The Amendment is vaguely drafted with an unclear reference to the fact that the shareholder may only shift its litigation costs to the company if the claim is 'in the interests of the company pursuant to Article 79', which implies that cost-shifting in this instance is only enforceable in shareholder derivative claims particularly, where all shareholders were harmed by the wrongful act of the directors and a resolution by the shareholders to sue the directors at an ordinary meeting was not obtained for some reason.

In addition to the constraints of passing the Article 79 hurdles, a shareholder may only shift its costs of bringing a claim against the company if: 1. the company fails to respond within 30 days to a complaint from the shareholder describing the reasons for the claim; and 2. the claim is made in good faith and on sound legal grounds.

Conclusion

The codification of another cause of action and standing for shareholders to sue the directors on behalf of the company reflects the Kingdom's drive towards creating a more robust, shareholder-friendly corporate governance environment in Saudi Arabia. This may have the effect of encouraging more claims by shareholders and their lawyers – who may be more disposed to file a claim on the basis that the company may be required to bear the cost of doing so according to statute.

However, the application of this provision is difficult to foresee in practice. The hurdles that must be overcome in order for the company to be required to bear a shareholder's costs are numerous, vague and difficult. Assuming the implication of Article 79 is correct, the cases in which cost-shifting may be required will be rare. Furthermore, if the shareholders did not approve a claim against the directors at an ordinary meeting, it may be difficult to convince the court that the claim against the company is indeed in good faith and on sound legal grounds, which is an additional hurdle to overcome. Even so, based on a plain reading of the Amendment, the company can avoid liability for a shareholder-plaintiff's derivative litigation costs by simply replying to the shareholder-plaintiff's initial complaint within 30 days.

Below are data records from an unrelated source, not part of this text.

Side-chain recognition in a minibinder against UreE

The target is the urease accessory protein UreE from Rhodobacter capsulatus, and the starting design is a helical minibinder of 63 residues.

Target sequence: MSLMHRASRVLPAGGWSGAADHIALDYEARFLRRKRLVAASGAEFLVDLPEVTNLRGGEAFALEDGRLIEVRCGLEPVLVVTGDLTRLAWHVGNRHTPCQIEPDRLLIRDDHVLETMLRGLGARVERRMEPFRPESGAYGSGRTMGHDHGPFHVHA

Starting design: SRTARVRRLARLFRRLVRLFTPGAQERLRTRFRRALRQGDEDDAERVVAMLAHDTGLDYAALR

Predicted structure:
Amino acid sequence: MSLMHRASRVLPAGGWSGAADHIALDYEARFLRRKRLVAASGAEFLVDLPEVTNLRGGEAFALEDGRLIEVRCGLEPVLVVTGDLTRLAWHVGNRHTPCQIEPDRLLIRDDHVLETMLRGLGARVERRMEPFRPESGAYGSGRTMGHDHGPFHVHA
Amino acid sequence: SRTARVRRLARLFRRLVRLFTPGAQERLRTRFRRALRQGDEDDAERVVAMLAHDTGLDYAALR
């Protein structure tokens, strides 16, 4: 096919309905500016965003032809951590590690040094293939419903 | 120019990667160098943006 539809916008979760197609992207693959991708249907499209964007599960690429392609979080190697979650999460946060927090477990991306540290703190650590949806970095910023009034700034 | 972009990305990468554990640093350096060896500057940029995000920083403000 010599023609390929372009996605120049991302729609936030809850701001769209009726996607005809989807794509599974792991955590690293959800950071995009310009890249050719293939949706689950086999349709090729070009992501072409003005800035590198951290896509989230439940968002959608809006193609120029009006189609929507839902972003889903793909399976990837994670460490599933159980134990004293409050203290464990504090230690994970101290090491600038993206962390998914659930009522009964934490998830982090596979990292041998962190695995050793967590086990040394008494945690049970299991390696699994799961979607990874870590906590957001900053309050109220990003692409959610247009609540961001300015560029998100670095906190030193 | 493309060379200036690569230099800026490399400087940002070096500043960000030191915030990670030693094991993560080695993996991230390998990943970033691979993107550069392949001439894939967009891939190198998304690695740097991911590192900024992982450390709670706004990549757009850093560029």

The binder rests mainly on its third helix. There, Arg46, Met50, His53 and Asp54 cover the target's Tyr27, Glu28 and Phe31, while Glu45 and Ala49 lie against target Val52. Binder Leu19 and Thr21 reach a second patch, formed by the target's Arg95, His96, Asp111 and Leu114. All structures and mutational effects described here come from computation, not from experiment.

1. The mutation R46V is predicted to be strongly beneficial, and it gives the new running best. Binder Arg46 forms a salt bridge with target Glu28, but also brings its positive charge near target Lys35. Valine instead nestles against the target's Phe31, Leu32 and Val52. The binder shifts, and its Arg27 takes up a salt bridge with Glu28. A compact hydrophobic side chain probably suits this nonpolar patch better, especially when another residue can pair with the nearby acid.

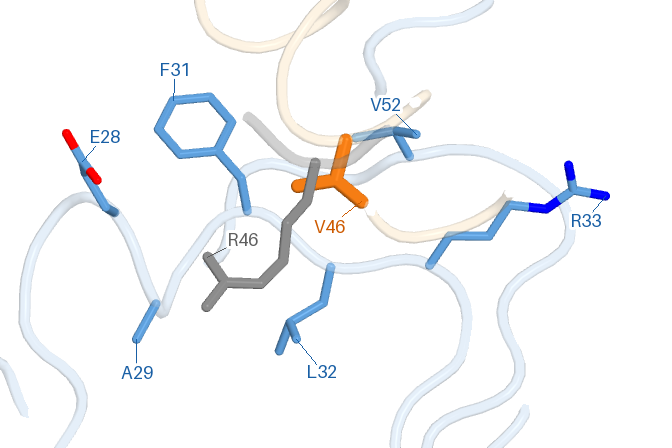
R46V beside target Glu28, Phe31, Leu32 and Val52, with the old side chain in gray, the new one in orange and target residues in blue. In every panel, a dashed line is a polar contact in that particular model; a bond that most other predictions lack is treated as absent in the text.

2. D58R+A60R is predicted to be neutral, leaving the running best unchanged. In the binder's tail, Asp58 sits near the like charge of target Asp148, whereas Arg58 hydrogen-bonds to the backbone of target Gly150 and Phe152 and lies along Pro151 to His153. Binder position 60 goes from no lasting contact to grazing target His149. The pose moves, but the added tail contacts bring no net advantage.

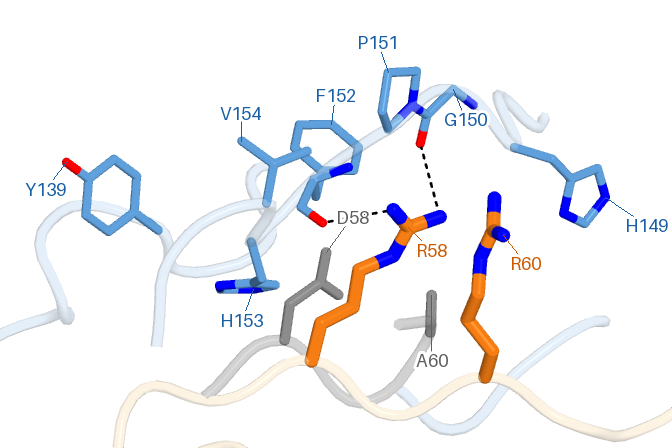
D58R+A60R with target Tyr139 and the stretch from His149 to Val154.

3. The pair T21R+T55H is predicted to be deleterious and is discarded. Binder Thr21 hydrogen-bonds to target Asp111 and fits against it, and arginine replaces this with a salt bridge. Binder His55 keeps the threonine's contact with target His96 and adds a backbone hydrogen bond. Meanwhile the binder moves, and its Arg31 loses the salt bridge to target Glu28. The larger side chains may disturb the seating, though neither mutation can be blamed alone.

The Amendment does not specify the nature of the reply required. However, joint stock companies in Saudi Arabia should ensure that their internal corporate governance manuals and policies for officers and directors are clear and updated to ensure an appropriate response to shareholder complaints in line with the Amendments.

Footnotes

However, note that Saudi courts will not enforce shifting of attorneys fees even if agreed in contract – based on Shari'a principles favoring only actual damages. Additionally, Saudi judges do have discretion to ignore statutory law if it is deemed contradictory to Shari'a in any way – and thus even a statutory mechanism for shifting attorneys fees may be subject to scrutiny under the Shari'a.